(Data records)
- - - - -
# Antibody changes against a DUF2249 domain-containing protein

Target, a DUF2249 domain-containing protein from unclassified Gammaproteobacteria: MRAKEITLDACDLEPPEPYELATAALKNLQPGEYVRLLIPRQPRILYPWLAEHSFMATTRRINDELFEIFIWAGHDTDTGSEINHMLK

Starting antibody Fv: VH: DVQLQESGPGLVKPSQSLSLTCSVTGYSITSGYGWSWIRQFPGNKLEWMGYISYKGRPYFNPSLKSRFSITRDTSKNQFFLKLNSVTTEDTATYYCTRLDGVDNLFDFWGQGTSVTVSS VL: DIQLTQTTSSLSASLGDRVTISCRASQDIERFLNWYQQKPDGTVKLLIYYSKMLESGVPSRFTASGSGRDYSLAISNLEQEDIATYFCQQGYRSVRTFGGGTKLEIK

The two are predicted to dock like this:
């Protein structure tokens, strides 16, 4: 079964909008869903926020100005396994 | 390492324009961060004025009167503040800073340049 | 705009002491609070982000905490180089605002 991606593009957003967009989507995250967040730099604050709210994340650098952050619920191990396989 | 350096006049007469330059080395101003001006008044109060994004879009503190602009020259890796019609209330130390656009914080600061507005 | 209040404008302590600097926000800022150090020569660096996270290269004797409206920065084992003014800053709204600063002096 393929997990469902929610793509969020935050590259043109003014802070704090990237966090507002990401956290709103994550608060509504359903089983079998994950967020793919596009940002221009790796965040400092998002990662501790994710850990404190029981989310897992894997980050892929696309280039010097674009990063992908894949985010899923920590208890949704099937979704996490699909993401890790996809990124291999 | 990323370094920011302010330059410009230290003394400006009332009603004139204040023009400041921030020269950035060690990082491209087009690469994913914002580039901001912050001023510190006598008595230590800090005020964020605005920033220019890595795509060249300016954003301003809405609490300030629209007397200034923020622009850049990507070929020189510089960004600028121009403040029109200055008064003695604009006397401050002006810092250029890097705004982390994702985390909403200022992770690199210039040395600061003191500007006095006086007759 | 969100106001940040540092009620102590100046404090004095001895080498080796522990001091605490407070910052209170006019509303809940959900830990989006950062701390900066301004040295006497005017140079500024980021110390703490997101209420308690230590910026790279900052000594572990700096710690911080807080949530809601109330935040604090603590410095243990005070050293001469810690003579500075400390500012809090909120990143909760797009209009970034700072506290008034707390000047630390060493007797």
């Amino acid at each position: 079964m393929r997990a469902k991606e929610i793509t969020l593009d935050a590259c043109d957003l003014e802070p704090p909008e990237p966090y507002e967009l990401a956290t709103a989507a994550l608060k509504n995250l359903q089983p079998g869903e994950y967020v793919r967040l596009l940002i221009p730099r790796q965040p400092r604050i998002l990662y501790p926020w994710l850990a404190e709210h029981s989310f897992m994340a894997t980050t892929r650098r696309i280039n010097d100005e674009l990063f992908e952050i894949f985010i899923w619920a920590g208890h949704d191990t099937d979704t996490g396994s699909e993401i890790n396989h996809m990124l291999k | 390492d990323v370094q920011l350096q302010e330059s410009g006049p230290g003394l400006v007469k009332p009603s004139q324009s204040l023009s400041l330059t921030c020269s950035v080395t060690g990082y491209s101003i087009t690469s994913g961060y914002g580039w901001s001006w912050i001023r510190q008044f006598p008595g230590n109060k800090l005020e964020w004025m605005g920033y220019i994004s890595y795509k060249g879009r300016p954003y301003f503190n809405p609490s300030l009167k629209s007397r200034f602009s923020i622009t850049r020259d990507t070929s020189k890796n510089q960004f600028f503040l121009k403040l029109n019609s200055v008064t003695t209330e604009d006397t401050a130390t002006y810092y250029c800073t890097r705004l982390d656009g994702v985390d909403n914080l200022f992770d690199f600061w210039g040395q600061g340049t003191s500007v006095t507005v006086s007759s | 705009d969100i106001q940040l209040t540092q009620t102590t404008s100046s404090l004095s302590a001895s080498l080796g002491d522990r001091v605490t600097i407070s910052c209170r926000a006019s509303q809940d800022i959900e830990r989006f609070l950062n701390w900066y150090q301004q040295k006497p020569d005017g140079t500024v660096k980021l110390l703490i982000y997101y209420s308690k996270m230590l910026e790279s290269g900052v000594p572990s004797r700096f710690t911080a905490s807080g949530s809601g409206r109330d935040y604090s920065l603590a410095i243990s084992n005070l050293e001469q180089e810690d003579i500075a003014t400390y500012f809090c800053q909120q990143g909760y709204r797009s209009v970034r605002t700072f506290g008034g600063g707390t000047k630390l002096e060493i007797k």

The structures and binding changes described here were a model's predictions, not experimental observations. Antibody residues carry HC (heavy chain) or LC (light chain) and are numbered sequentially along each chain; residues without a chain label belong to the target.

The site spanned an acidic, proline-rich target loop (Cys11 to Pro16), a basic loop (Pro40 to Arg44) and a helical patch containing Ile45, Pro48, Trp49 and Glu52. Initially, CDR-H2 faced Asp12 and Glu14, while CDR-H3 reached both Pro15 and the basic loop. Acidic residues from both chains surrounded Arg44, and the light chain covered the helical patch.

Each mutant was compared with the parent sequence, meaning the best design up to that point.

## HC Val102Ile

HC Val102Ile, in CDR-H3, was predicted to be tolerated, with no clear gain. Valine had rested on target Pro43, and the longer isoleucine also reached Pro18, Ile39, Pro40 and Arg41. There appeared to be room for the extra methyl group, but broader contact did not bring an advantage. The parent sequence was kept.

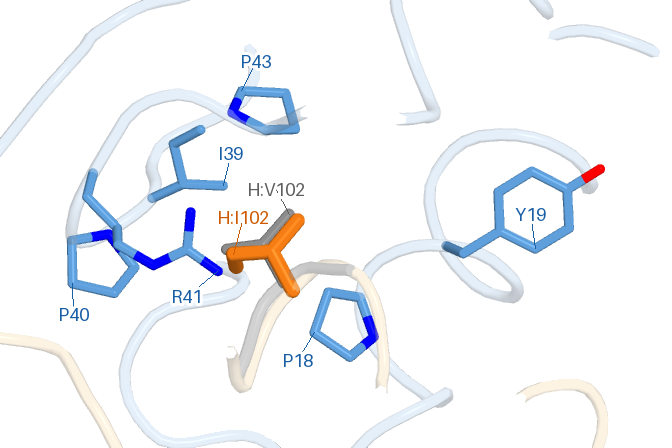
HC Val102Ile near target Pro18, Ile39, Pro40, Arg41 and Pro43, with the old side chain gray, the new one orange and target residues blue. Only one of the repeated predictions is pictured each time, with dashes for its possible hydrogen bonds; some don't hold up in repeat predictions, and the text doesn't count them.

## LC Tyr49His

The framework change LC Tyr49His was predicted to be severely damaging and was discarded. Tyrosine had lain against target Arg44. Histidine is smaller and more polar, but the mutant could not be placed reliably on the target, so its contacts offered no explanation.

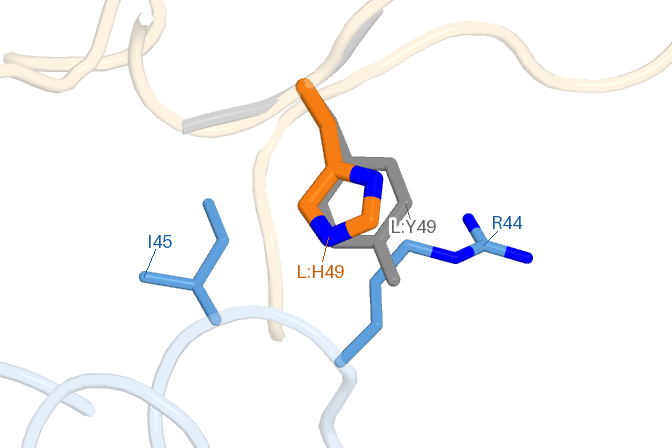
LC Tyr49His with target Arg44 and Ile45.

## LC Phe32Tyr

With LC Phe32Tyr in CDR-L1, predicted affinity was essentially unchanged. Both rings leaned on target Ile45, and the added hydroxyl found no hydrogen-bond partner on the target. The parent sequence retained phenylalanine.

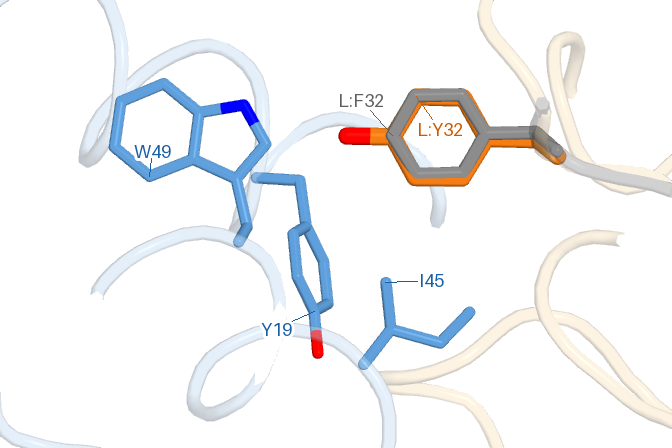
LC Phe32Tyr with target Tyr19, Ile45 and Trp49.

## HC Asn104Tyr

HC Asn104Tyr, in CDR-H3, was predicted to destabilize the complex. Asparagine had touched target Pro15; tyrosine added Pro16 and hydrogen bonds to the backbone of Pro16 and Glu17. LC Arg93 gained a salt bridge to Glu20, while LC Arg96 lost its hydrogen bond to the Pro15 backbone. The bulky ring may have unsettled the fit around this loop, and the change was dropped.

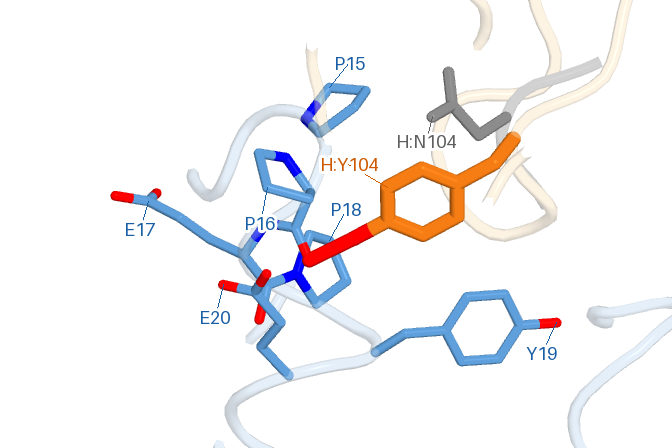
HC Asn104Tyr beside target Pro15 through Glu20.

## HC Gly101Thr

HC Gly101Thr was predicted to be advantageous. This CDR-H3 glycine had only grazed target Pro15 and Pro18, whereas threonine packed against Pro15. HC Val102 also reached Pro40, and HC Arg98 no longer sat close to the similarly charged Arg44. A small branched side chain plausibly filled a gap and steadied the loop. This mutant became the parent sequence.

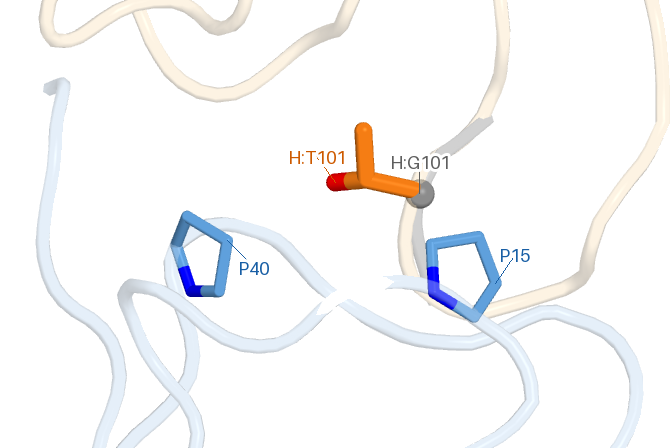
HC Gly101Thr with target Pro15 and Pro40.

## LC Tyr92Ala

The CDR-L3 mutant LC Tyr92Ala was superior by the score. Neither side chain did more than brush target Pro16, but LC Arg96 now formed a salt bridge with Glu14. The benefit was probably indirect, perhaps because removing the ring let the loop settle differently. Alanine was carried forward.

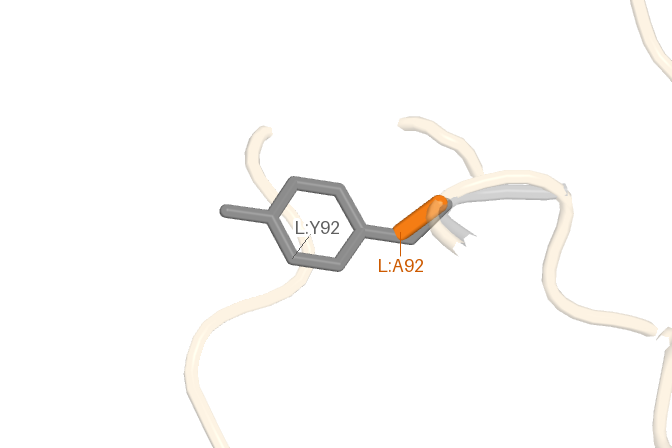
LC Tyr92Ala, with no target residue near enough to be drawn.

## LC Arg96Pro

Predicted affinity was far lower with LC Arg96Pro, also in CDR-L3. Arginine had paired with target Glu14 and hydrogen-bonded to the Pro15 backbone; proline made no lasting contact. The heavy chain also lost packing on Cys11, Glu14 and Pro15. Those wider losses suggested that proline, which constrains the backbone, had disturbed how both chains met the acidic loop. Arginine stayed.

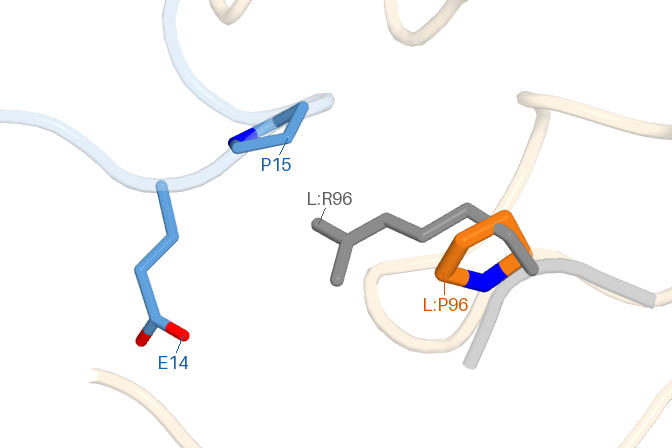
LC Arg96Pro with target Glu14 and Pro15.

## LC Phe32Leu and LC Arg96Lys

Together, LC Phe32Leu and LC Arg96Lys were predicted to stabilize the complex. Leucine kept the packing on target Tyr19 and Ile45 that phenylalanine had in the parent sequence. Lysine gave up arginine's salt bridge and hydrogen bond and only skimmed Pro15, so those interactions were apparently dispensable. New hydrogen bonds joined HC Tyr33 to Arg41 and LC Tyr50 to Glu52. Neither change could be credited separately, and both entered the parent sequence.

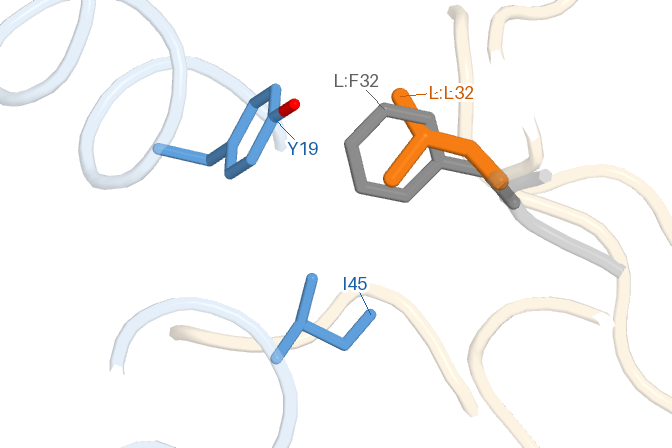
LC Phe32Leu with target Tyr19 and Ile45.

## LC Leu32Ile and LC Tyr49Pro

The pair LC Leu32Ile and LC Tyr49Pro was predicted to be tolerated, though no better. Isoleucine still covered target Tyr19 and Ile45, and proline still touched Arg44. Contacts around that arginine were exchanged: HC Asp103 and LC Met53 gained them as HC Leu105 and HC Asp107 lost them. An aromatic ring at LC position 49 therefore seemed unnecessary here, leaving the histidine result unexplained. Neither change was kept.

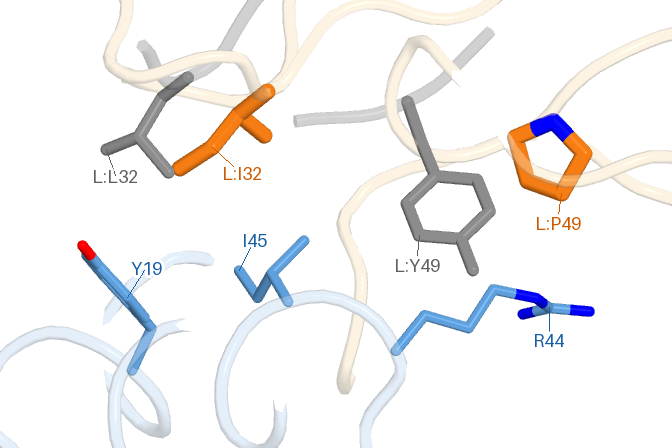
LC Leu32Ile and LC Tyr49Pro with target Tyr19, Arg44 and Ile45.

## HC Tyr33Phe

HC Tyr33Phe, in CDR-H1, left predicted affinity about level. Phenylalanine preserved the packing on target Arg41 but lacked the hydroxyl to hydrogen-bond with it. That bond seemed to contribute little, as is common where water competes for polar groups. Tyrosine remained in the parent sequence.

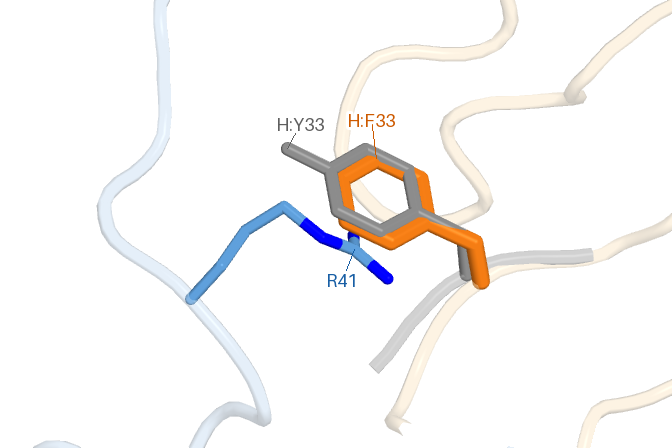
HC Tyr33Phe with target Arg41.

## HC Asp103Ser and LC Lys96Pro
- - - - -
▶ ABOUT THIS EXERCISE
Every line of the records in which the string "added" is found should be counted, and only the count returned.

▶ ANSWER SPACE
2